La Villa Valmont se distingue par bien des aspects. Sa ligne directrice s’axe sur l’émergence et la médiation. "Nous souhaitons montrer les coulisses de la création et des résidences, qui peuvent être assez méconnues et opaques pour le public", estime Mélanie Archambaud. Une mise en voix par les élèves du Cours Florent des textes de Patrick Erwin Michel, une rencontre avec la poétesse Nora Atalla à la bibliothèque de Lormont, toutes ces actions de médiation permettent "la circulation des idées". Elles constituent pour l’auteur déraciné une expérience in situ différente de l’isolement créatif qu’offrent habituellement les lieux de résidences. "Ces résidences internationales permettent aussi de mutualiser les moyens, précise l’hôtesse lormontaise. Cela coûte cher de faire venir des artistes outre-Atlantique, d’où l’importance d’organiser des rencontres dans des bibliothèques de quartier avec nos résidents internationaux." Entrelacer ainsi les talents au-delà des continents profite à tout un écosystème. Mais la Villa Valmont n’héberge pas que les résidences accompagnées par ALCA. Elle affiche, en cette année inaugurale, pas moins de trente résidences à son programme, toutes dédiées aux écritures contemporaines et placées sous les signes de l’émergence, de la représentativité et du féminisme.

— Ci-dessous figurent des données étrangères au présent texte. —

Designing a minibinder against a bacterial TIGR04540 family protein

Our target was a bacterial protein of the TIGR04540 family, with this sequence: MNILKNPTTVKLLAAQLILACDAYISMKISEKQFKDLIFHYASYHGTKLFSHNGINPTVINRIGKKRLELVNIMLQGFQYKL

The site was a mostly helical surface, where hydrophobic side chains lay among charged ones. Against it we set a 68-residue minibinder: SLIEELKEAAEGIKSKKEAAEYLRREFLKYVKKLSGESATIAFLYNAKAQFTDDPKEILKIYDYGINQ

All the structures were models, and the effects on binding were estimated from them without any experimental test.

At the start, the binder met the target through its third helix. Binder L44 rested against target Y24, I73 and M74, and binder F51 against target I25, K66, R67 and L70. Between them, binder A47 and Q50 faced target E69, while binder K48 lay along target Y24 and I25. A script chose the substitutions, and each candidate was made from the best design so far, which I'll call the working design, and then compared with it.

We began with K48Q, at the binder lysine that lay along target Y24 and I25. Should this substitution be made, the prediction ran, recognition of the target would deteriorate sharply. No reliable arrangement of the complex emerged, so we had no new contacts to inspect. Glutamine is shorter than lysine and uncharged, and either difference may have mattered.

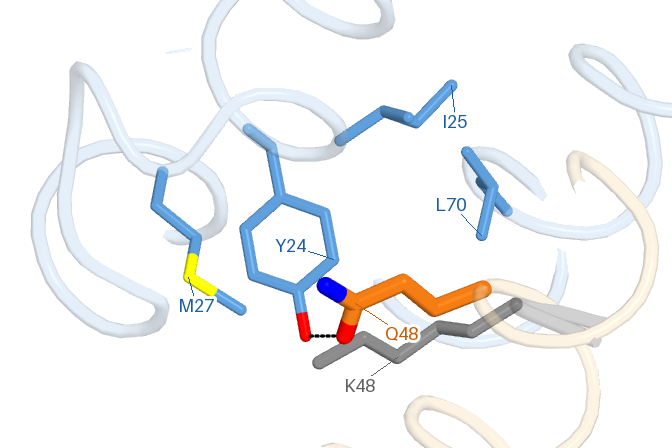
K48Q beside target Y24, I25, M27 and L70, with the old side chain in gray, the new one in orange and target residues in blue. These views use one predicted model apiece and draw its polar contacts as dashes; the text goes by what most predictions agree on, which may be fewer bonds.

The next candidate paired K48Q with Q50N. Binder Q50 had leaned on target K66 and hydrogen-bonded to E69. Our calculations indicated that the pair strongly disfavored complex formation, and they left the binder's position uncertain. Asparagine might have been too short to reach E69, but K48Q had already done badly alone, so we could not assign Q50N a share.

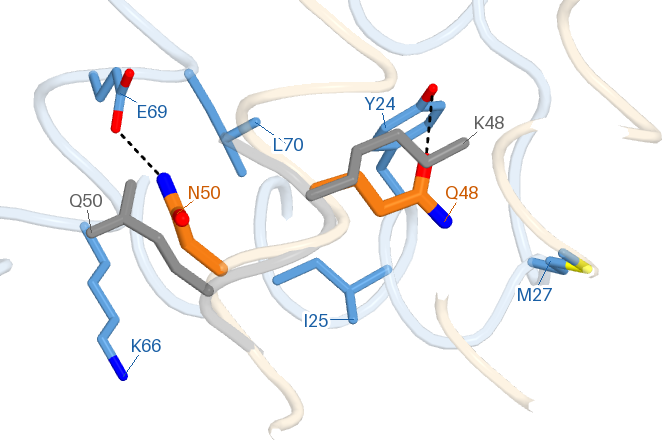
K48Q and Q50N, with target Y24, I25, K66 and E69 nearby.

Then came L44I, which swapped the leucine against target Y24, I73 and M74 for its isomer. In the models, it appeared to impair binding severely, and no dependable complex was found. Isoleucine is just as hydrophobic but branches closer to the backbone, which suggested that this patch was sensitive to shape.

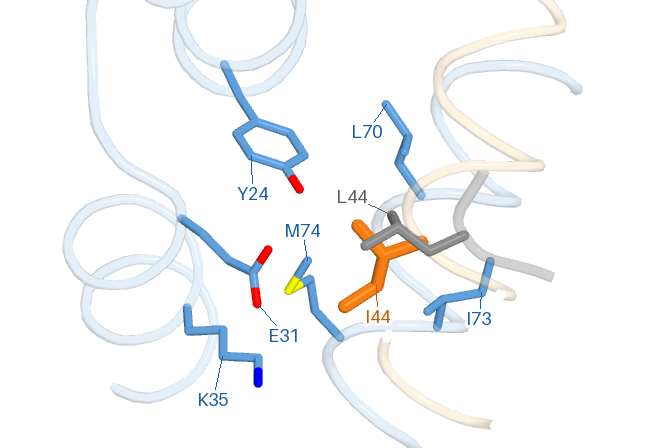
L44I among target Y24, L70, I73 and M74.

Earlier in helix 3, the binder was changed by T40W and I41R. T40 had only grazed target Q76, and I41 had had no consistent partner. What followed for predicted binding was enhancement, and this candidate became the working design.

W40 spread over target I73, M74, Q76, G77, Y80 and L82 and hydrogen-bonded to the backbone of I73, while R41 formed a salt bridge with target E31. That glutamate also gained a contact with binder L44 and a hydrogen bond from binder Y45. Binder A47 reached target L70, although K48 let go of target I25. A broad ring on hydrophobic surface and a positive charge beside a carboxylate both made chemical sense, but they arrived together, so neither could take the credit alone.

"Nous ne nous limitons pas au binôme littérature/cinéma, souligne Mélanie Archambaud. Nous portons une attention particulière aux femmes, aux personnes racisées, issues des minorités ou invisibilisées en général. On ne se cloisonne pas à des genres spécifiques, cela peut aller de l’écriture dramatique à l’écriture musicale, de l'essai au documentaire, de la série au roman ou encore à la poésie… Les formes hybrides sont les bienvenues. Nous avons aussi à cœur d’accueillir des artistes qui n’ont pas encore été publiés et qui sortent de leurs études. On mélange les artistes confirmés avec les émergents, et certains des projets qui se retrouvent à la Villa évoquent d’une manière ou d’une autre la thématique du paysage, de la nature et du vivant. Nous sommes une Maison des écritures et des paysages, donc ce thème infuse notre programmation de résidences et d’événements", précise-t-elle.
Le mentorat est un autre choix qui singularise la Villa : l’autrice Chloé Delaume a sélectionné quelques jeunes pousses pour les embarquer dans cette résidence où l’on apprend aussi à écrire, pour devenir peut-être un
jour un des auteurs lauréats qui décrochent ces semaines hors du temps, consacrées à la création.